Now, we have normal here and that means normal for us. We raise normal animals. Our plants are normal. Summertime? It can get hot and humid, and it’s going to this summer, it’s going to get hot and humid. Hot. Plants like hot. Most of them do anyway. A key word to focus on here is humid, which means moisture. Look at that map again. The part that’s green is green for a reason, the part that’s tan, like in western Texas, is tan because it is the color of sand. I can grow food here. Read some of our older articles like, Without Food You Are Dead.

We have moisture here and without moisture, or water, you are dead. The temperatures here on the average winter, you can survive with a medium weight coat. So let’s see. Here we have food, water and survivable temperatures. This is a conservative part of the world. We do not have “water wars” here. The people in the northwest know what that means. We are conservative. We are for the most part Christian. We are patriotic Americans. If you want to live in western Oregon or Washington in that moral cesspool, you go ahead. I like living where we have more churches than bars. During deer season around here, people wear bright orange and camo, but then here we wear camo year round. We don’t give a shit what outsiders think about what we do. That’s part of why I live here.
I hope I didn’t miss any major points for the folks seeking information about why here, and hopefully I was able to answer their questions. The farther east you go from here, the more moisture content. In the last few years we’ve had quite a few people move in. It’s not unusual to see a tag around here from California or New York. I would assume these are just folks trying to escape. Most people want what is good for their families and some have the ability to relocate. Good for them. It’s a slower way of life here.
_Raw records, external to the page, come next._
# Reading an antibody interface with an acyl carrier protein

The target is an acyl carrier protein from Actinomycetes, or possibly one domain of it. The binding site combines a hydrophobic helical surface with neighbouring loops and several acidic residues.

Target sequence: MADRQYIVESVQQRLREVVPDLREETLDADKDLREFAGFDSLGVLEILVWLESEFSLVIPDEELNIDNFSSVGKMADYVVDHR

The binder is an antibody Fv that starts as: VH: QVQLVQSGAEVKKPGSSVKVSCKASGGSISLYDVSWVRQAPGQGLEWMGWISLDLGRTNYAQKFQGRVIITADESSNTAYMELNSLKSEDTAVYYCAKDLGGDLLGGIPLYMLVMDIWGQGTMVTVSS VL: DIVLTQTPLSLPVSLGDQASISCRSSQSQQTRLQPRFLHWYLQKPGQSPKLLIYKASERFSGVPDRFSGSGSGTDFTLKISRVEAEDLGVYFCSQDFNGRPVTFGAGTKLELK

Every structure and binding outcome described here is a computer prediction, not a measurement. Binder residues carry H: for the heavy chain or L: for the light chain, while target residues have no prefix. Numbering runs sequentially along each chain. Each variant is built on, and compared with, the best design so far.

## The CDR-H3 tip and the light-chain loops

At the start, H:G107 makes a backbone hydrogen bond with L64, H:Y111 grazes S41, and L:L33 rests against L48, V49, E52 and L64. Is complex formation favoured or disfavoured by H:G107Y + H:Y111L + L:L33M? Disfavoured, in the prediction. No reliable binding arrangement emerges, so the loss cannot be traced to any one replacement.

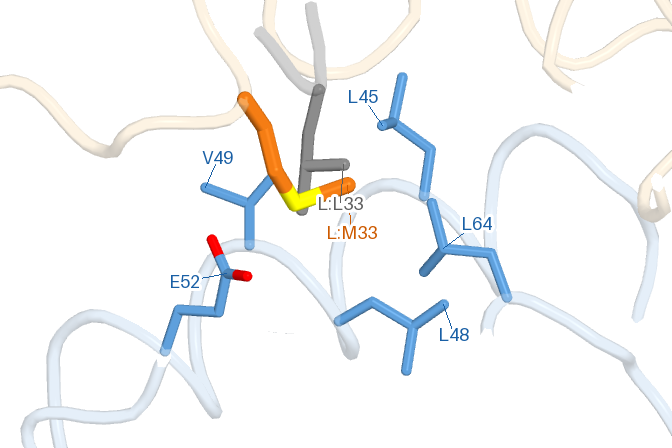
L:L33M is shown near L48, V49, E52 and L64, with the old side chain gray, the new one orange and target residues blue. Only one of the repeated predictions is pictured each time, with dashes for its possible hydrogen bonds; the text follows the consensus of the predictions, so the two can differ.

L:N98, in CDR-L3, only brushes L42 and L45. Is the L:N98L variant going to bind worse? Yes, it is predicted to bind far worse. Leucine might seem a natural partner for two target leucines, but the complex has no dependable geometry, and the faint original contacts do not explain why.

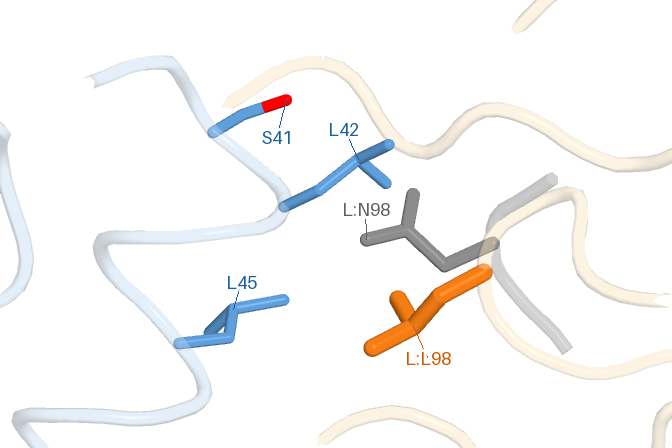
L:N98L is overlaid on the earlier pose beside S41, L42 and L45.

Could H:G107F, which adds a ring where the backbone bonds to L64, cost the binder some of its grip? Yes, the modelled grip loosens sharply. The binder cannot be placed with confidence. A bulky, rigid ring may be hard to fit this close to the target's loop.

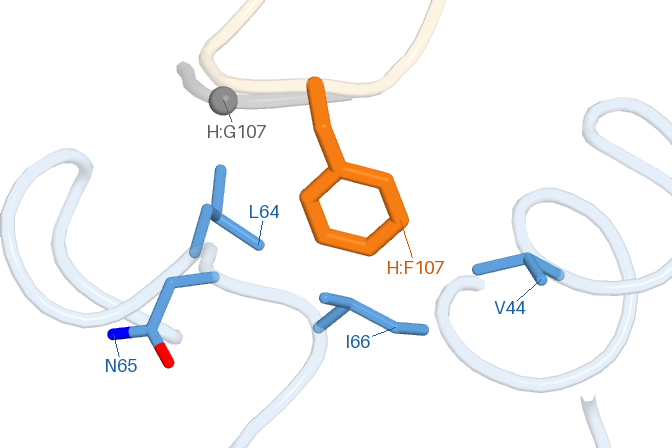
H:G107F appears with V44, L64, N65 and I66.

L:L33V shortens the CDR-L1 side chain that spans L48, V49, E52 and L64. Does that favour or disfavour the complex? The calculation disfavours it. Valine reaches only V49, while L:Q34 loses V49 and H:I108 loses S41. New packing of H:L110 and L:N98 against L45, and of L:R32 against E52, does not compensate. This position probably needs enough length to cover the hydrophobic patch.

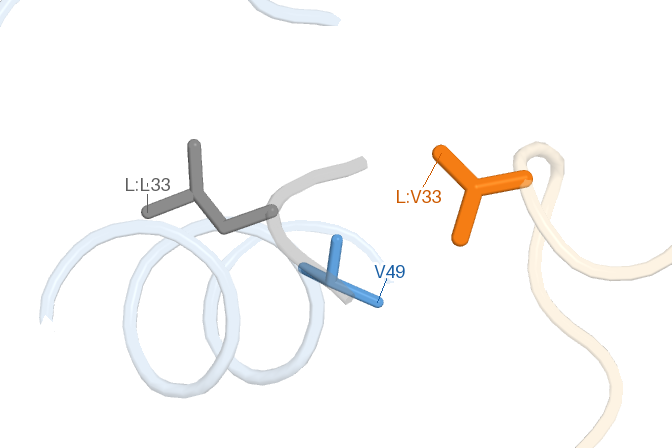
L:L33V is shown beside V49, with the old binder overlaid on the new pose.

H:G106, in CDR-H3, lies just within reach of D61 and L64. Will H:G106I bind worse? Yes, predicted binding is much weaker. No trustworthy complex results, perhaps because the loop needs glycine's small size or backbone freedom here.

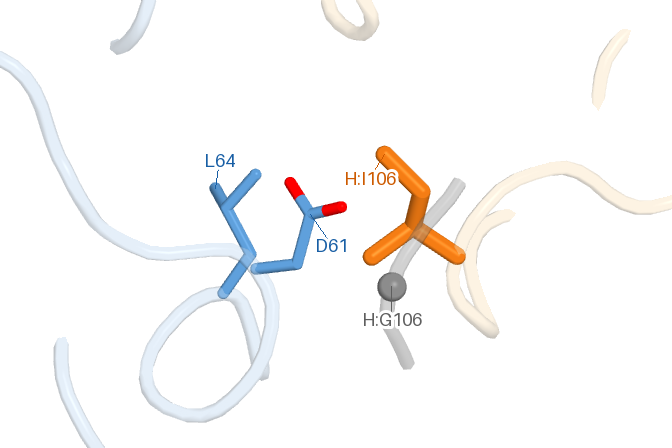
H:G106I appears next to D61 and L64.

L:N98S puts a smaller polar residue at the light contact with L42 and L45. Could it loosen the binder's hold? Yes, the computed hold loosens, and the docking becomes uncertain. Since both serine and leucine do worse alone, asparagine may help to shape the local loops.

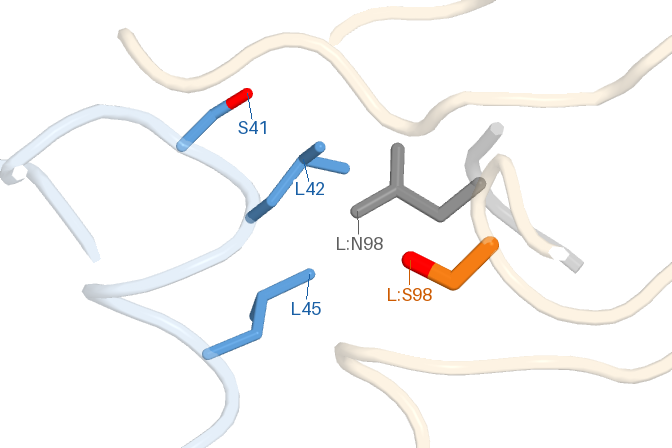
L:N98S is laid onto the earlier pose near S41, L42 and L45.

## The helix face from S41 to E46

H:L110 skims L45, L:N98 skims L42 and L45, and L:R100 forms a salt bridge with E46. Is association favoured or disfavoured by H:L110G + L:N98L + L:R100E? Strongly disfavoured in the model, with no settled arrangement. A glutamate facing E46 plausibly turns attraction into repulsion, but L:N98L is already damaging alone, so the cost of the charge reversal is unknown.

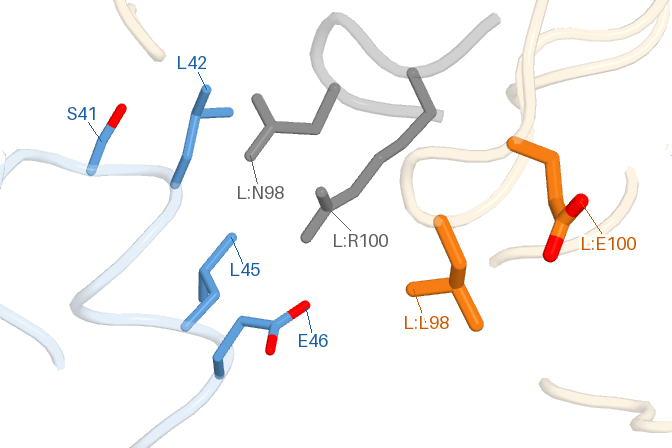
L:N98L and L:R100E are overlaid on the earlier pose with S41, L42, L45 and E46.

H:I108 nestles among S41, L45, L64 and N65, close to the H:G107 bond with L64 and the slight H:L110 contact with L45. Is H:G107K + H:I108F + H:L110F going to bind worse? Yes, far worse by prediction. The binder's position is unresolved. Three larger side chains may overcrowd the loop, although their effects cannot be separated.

For us, we’re 60 miles away from a Sam’s Club, 25 miles away from a Wal-Mart, 6 miles away from a Dollar General and 4 miles away from a small town convenience store with gas. We’re a half mile from a wildlife refuge, about 2 miles from a national forest. We don’t get AM commercial radio, but we do get FM. I assume TV signals come through the air. We have reliable rural electricity, rural water, good well water, high speed DSL via a phone line, and we get cell phone signals with a booster. There is a hospital in a functional town about 25 miles away. If there is something I missed here, I apologize.
This is where I choose to be and these are the reasons I am here.
A bonus. There are no nuclear power plants west of me, so when the melt downs start to occur, it won’t directly affect us, just indirectly.

To be fair, we have people just like everywhere that like to participate in criminal activities. But you’ve got that everywhere.
Again, I hope I answered the questions. If you’ve got relatives that live in rural Oklahoma, I wouldn’t even consider Montana or Idaho. Give thought to it. If you’ve got young kids, then that means you’re probably young enough to harvest, process and chop eight to ten cords of wood a year. Give thought to it. They have crime there too, by the way.
One last thought here. Remember the movie Jerimiah Johnson? Remember the man that gave him his 50 caliber Hawkin? I think his name was Hatchet Jack. Have a good day.